Clutch cable.
I'm going to put this into context by explaining that I have difficulty with my left hand grip following a teenage scooter accident which over the years has developed into arthritis, so I do everything I can to keep the clutch as light as possible. I'm working on making everything as optimal as it can be, believing that even tiny improvements can accumulate to make a noticeable difference.
I start with a good quality cable with a free flowing inner, and check it is the right size. Depending where you look you will see that a S3 clutch cable is either 1720mm long or 1700mm long. As long as it's not less than 1700mm it should fit. There was a batch sold by a dealer on the south coast which were 1680mm long and they just didn't fit well enough for the ends of the cables to locate into the sockets. So worth checking.
This one is fine...

Earlier in the build I selected a lever with minimal wear and a good fit into the support. Below, the Italian ball ends are spherical and Spanish are tear drop shape, the aftermarket Cuppini are the ones I'm going for. They pull the cable a fraction less than a standard lever which makes them a little lighter in action. I would say that they are angled slightly further away from the headset so you need longer fingers to reach...

Lots of grease on all of the moving elements of the lever. I make sure the cable barrel is greased too since it rotates slightly against the lever as it's pulled.

This is the grip I'm using. I find them really comfortable but if you use them and have clutch drag - it may be because the fatness of this grip stops the lever from moving as far as it should. Worth then changing to standard to see if it cures the problem. We will see how it goes with these.

Modern cables are slightly thicker than the originals and in the Sticky book there is a tip about dremeling away part of the headset to create a bit of room for the cable. MBs slightly waisted control rods mean this doesn't need to be done, there is plenty of room on the left hand side. The cable has to follow as smooth a path as possible, and if you think about it the tightest curve it follows is where it drops down out of the headset. It is amazing how much resistance this bend adds to the pull. So I like to give the cable a slightly easier time as it negotiates this bend, so before I installed the headset clamp I rounded off this section.

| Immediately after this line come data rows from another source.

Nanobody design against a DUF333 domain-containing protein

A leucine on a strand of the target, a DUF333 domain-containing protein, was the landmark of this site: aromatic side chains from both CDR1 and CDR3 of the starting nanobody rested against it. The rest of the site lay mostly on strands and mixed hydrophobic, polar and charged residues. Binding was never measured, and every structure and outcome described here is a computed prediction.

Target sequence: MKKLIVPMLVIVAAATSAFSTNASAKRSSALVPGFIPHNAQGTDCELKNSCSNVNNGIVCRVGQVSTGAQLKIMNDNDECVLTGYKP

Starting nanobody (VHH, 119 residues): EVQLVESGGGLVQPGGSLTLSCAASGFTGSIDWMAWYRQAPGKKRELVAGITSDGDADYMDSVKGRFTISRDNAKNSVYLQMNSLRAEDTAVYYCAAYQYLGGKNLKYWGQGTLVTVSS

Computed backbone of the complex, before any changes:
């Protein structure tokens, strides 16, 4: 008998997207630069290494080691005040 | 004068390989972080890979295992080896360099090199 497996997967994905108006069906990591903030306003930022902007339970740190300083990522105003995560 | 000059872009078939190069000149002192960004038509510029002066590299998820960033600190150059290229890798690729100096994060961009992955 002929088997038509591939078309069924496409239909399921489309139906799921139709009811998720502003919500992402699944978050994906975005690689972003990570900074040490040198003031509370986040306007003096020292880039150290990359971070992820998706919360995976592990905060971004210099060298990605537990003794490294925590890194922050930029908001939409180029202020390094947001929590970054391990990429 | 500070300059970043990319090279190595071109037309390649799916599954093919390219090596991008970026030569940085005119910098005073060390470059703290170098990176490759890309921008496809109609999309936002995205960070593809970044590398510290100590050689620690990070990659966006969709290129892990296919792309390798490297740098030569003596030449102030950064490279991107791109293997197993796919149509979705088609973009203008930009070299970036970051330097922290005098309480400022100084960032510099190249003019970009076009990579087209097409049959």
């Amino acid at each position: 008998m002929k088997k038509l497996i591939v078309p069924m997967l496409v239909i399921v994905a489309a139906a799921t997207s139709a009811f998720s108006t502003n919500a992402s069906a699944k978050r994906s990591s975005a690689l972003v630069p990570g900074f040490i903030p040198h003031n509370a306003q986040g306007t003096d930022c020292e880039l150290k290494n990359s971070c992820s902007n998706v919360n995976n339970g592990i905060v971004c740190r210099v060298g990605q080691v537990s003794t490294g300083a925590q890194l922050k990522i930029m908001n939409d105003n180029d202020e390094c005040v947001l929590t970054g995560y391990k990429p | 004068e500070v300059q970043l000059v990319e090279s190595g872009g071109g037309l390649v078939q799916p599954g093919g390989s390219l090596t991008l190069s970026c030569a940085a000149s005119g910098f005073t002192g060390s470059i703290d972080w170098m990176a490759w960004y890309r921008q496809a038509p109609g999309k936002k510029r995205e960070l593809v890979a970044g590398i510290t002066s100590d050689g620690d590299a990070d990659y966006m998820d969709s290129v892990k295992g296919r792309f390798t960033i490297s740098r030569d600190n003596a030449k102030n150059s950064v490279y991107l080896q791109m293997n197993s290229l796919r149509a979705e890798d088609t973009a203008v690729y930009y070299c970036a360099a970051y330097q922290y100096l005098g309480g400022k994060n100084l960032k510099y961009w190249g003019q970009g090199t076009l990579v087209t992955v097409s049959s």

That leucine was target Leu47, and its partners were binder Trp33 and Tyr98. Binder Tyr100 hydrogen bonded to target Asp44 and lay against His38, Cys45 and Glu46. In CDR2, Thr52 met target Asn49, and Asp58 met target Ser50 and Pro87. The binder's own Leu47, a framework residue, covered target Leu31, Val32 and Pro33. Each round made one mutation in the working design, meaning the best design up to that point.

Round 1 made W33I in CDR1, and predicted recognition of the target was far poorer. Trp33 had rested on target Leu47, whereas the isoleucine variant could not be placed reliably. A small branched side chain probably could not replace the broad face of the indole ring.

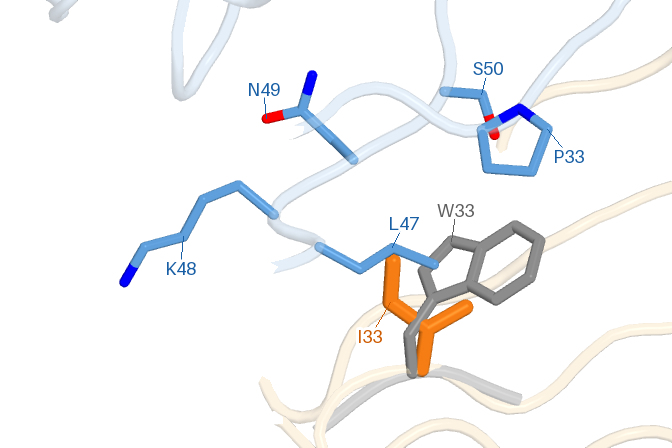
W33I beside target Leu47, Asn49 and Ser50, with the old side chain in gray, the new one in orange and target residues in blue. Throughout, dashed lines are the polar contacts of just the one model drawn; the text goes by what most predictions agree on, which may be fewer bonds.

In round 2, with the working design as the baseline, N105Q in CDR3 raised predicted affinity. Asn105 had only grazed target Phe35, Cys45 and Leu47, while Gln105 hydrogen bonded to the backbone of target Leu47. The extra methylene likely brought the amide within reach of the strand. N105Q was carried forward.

Loose cable runs down to the adjuster, and as previously mentioned it's a block which hangs the clutch adjuster over to one side for a straight run at the lever. You can see that I'm using a non- standard adjuster. The idea of these is to make sure the cable goes through the very centre of the adjuster, not rubbing on the sides. The straighter cable again should keep everything light. These came from Rimini but you can get them in the UK now

Finally the end trunnion. Worth making sure it is a good fit in the lever, able to rotate slightly, and grease this too.

So its all connected up. Standard clutch with Torbay springs. Scootering Dan reckoned standard Lambretta spring are good for 13hp, this motor should be slightly better than that, but not in need of full on race type springs. Torbay's are somewhere in the middle. So I tried it at the lever and it felt odd. Looking back I realised I hadn't fitted the return spring on the engine. Doh. A few minutes later I found one in a box of bits and now it feels great.
One last thing I would say about keeping my clutch light. I have a couple of engines fitted with the Chiselspeed Easy Clutch and I do really like them. Expensive, but in my case worth every penny.

Next I will position the throttle cable and then check the electrics. I like to check the electrics work before the legshields go on, as if the loom needs work it's best to do it while its easier to access.